Pour être homologué et considéré comme un vélo, le VAE doit respecter 3 conditions
: une puissance limitée (moins de 250 Watts), l'arrêt du moteur lorsque
le cycliste ne pédale pas ou freine et l'arrêt du moteur si la vitesse
dépasse 25 km/h. Cela permet au vélo électrique d'avoir les mêmes
avantages qu'un vélo traditionnel, c'est-à-dire que le port d'un casque
n'est pas obligatoire (contrairement au vélomoteur), aucune assurance
ni immatriculation ne sont obligatoires et il a les mêmes droits
d'accès que le vélo aux pistes cyclables. Concernant les batteries alimentant
le moteur électrique, il en existe de plusieurs types : au plomb-gel,
au lithium, au nickel... Suivant les modèles et l'utilisation que l'on
en a, l'autonomie de la batterie va varier de 30 à 100 km environ. Pour
recharger la batterie, il suffit de brancher le chargeur sur la
batterie et sur une prise électrique du secteur.

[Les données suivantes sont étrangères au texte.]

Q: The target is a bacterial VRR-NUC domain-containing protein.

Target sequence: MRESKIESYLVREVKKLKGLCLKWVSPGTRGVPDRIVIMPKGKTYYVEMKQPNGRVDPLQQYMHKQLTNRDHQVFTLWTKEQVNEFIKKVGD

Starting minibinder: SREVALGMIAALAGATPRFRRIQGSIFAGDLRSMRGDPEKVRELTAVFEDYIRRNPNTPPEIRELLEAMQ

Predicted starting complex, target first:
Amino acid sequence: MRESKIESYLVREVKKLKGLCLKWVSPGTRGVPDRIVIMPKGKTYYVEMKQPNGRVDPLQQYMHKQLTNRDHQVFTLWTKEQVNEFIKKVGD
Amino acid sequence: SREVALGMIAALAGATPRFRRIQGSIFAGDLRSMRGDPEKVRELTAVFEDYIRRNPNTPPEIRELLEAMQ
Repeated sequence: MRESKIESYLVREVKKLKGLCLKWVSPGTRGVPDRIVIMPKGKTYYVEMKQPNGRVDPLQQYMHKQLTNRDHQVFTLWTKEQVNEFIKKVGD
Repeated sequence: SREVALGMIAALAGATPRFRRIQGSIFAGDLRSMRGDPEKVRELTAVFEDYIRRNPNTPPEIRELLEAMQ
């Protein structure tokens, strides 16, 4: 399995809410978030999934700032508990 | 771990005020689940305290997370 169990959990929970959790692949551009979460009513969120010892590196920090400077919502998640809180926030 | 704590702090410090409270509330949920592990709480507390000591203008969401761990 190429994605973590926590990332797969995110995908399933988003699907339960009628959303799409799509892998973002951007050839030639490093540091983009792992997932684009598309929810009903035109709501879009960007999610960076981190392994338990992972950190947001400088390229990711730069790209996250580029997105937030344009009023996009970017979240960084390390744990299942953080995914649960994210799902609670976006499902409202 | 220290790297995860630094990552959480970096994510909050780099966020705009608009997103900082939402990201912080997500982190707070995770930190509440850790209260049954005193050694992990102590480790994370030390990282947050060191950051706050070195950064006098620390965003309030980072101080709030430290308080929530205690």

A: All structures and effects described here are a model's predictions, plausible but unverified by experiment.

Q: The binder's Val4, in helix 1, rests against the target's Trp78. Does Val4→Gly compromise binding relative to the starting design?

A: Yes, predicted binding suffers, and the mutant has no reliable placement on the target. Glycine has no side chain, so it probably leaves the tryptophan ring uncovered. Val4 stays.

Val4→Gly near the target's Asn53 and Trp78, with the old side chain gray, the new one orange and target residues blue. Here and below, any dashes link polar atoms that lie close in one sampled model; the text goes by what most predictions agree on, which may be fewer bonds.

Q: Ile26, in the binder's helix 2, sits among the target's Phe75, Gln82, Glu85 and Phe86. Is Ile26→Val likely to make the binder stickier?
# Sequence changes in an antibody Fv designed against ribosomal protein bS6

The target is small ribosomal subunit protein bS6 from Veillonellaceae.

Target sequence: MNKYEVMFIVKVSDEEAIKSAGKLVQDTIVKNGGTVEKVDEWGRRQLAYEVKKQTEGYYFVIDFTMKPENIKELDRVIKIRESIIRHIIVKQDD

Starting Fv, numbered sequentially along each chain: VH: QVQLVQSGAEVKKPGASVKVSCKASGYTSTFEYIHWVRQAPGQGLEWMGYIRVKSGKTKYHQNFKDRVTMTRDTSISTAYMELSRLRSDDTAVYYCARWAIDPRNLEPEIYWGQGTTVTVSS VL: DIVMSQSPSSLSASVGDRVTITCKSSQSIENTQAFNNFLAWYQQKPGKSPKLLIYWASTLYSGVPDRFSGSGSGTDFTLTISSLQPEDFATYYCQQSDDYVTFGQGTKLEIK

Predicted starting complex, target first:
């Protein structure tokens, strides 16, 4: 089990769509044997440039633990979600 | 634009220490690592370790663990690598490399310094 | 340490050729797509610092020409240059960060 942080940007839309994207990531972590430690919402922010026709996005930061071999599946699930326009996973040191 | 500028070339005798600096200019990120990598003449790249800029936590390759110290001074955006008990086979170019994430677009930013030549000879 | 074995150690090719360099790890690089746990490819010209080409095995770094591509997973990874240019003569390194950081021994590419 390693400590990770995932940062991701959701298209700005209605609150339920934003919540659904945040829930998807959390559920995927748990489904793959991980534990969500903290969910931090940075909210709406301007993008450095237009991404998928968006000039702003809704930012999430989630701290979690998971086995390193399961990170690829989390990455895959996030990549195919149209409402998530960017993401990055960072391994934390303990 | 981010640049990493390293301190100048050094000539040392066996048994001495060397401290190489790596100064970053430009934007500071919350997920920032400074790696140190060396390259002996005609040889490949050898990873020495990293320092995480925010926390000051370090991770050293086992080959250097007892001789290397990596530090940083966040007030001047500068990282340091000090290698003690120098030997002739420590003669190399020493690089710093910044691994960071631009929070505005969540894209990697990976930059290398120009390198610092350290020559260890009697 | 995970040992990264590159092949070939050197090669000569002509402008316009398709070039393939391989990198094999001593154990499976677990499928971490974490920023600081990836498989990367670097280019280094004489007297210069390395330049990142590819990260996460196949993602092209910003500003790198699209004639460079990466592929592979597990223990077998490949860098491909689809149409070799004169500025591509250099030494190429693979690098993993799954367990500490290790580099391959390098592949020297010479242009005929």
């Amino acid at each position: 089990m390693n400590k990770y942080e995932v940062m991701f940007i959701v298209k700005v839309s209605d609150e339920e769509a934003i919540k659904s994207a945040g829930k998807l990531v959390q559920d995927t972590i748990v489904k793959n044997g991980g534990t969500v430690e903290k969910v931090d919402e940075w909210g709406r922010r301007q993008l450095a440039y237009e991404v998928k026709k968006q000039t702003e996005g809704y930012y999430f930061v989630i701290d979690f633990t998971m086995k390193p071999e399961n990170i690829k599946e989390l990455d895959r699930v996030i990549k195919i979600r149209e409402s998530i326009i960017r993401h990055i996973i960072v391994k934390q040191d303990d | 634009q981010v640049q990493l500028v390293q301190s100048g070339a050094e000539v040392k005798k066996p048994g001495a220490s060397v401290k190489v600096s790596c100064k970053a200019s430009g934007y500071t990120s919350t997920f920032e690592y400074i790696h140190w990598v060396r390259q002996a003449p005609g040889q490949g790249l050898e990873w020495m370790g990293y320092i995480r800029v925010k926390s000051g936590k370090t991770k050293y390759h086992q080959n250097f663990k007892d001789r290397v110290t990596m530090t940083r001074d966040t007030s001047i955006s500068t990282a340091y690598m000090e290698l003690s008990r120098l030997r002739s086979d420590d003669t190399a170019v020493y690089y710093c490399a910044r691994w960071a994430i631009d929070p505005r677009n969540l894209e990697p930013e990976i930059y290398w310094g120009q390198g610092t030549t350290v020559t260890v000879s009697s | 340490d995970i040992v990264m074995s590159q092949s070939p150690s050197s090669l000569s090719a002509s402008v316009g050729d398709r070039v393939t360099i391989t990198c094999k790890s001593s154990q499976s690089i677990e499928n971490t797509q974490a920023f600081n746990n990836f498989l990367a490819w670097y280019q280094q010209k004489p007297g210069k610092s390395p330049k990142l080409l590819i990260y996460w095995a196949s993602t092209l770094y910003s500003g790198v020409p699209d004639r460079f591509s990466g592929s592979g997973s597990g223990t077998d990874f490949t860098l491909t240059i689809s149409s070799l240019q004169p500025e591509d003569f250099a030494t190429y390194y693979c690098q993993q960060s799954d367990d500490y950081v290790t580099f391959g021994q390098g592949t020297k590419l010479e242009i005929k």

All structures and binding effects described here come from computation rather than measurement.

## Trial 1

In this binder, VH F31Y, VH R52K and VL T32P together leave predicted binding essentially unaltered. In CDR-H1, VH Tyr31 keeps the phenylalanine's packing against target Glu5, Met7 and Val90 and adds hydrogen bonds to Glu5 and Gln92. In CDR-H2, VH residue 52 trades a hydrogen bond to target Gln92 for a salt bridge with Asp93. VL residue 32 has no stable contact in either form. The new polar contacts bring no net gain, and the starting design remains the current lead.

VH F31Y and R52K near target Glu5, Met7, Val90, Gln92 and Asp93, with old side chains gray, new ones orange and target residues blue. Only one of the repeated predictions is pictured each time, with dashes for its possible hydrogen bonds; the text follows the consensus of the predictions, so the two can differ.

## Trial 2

Les avantages du vélo à assistance électrique sont nombreux. C'est tout d'abord un moyen de transport accessible à tous,
pas besoin d'être un sportif pour se déplacer en VAE ! Utilitaire ou
pour les loisirs, le vélo électrique est parfait pour des déplacements
courts ou moyens, dont l'assistance peut être adaptée suivant la forme
physique du cycliste, le type de terrain... Cela permet aussi d'aller
travailler, faire ses courses ou autre sans arriver essoufflé et
transpirant ! D'ailleurs la pratique régulière du vélo est bénéfique pour la santé,
en particulier pour les personnes n'ayant pas l'habitude de faire des
efforts physiques, le vélo électrique est un très bon moyen d'exercer
une activité physique sans pour autant trop forcer. Des études ont
démontré que le VAE permettait d'améliorer son endurance et sa condition physique en général même avec de petits efforts.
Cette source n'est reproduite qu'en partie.